Stored entries:
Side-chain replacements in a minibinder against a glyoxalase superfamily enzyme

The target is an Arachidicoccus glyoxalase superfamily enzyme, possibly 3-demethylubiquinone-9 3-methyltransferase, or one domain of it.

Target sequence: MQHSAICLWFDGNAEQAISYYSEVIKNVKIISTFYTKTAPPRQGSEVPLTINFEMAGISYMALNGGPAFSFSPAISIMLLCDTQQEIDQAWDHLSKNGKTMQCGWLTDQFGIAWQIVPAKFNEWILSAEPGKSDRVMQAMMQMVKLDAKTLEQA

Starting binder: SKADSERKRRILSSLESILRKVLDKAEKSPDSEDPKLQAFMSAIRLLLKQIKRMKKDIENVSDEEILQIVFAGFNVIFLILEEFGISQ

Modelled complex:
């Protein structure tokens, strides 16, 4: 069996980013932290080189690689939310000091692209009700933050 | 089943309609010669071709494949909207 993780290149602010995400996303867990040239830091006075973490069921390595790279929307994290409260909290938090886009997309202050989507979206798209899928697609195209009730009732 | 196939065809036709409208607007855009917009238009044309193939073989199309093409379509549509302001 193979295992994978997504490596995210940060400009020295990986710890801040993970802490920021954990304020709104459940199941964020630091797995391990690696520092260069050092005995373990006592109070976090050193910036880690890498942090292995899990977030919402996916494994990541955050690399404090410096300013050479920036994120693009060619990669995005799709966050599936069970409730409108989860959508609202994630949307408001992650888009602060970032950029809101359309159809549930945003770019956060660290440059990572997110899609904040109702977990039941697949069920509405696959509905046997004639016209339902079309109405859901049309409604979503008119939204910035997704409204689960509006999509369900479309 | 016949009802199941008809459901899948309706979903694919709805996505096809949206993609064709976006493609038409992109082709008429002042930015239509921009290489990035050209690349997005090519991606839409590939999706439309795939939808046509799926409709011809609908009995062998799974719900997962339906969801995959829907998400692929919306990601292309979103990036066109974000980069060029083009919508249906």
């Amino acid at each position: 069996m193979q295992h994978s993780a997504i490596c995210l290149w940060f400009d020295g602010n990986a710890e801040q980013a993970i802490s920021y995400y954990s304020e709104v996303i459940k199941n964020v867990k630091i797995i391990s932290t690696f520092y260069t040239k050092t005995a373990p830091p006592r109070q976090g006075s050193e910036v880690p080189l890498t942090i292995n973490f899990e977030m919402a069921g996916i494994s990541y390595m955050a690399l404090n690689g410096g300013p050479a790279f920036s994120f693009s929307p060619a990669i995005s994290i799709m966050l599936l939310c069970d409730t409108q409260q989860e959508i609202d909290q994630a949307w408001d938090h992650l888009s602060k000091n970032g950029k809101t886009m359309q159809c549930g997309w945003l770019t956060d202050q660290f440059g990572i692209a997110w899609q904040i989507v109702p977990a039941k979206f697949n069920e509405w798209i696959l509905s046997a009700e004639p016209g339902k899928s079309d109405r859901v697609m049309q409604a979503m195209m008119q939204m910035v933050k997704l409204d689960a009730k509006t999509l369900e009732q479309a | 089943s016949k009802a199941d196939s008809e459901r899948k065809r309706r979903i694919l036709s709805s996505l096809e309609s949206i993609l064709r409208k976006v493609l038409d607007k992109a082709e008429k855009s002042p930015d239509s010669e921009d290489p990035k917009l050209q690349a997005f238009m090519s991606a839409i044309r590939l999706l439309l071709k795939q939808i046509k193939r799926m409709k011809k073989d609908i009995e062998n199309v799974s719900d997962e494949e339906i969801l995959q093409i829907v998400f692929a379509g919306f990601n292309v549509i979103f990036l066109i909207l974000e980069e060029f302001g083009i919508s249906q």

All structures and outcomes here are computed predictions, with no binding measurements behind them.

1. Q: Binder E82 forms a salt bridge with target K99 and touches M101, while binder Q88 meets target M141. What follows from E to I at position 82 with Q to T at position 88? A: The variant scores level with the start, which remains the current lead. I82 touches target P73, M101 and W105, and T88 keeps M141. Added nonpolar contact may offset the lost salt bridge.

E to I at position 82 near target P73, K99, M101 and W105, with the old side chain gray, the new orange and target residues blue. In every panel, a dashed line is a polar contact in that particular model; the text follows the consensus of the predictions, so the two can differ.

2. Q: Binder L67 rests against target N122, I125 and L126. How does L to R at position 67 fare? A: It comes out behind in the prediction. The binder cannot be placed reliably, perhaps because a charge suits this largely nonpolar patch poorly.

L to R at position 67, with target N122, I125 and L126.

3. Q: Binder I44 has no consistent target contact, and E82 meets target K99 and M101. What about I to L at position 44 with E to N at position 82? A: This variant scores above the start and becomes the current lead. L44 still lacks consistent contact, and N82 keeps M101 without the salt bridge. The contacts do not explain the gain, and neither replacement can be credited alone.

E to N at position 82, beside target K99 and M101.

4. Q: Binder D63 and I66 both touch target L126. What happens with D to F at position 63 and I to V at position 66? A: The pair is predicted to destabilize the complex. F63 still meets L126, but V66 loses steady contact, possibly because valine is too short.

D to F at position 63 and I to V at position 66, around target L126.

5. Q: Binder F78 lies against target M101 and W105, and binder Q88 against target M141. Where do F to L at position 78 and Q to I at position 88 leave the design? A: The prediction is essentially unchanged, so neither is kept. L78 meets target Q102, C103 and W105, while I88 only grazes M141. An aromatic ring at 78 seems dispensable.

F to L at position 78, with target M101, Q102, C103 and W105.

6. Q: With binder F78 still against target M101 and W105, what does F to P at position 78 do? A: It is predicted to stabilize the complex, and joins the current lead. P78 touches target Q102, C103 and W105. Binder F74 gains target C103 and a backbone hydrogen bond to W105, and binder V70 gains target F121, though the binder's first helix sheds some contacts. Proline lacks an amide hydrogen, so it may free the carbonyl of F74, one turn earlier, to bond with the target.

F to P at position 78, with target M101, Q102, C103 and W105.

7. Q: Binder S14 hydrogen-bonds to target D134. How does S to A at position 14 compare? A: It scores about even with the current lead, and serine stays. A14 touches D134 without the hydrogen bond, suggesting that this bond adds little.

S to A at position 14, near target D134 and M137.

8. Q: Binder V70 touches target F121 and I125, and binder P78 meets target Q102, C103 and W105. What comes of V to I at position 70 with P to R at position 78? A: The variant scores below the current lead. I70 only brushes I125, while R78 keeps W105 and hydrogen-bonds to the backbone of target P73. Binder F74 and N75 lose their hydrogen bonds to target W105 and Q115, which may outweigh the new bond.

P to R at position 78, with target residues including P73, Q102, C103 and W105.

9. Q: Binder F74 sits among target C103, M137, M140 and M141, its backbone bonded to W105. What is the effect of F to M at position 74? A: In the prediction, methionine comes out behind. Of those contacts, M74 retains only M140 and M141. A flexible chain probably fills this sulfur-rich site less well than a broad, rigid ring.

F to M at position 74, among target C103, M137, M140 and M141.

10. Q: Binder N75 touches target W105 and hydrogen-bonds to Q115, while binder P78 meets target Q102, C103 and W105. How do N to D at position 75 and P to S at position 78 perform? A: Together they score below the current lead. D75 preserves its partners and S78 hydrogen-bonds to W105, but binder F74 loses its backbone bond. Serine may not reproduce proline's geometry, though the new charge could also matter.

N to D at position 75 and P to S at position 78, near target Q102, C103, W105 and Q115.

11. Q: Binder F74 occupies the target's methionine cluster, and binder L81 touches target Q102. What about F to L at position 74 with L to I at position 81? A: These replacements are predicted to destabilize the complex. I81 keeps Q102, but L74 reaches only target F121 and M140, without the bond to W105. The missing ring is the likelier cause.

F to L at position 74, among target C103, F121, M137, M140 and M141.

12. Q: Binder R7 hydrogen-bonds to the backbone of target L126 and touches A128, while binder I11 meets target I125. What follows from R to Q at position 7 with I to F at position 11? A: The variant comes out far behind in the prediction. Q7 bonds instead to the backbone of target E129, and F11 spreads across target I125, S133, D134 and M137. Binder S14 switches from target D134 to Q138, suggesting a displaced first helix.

▶ WHAT IS EXPECTED
Scan the entries above for the line containing "E to I at position 82 near", and copy it and all lines after it exactly, down to and including the line containing "E to N at position 82, beside".

▶ ANSWER TO THE PROBLEM
E to I at position 82 near target P73, K99, M101 and W105, with the old side chain gray, the new orange and target residues blue. In every panel, a dashed line is a polar contact in that particular model; the text follows the consensus of the predictions, so the two can differ.

2. Q: Binder L67 rests against target N122, I125 and L126. How does L to R at position 67 fare? A: It comes out behind in the prediction. The binder cannot be placed reliably, perhaps because a charge suits this largely nonpolar patch poorly.

L to R at position 67, with target N122, I125 and L126.

3. Q: Binder I44 has no consistent target contact, and E82 meets target K99 and M101. What about I to L at position 44 with E to N at position 82? A: This variant scores above the start and becomes the current lead. L44 still lacks consistent contact, and N82 keeps M101 without the salt bridge. The contacts do not explain the gain, and neither replacement can be credited alone.

E to N at position 82, beside target K99 and M101.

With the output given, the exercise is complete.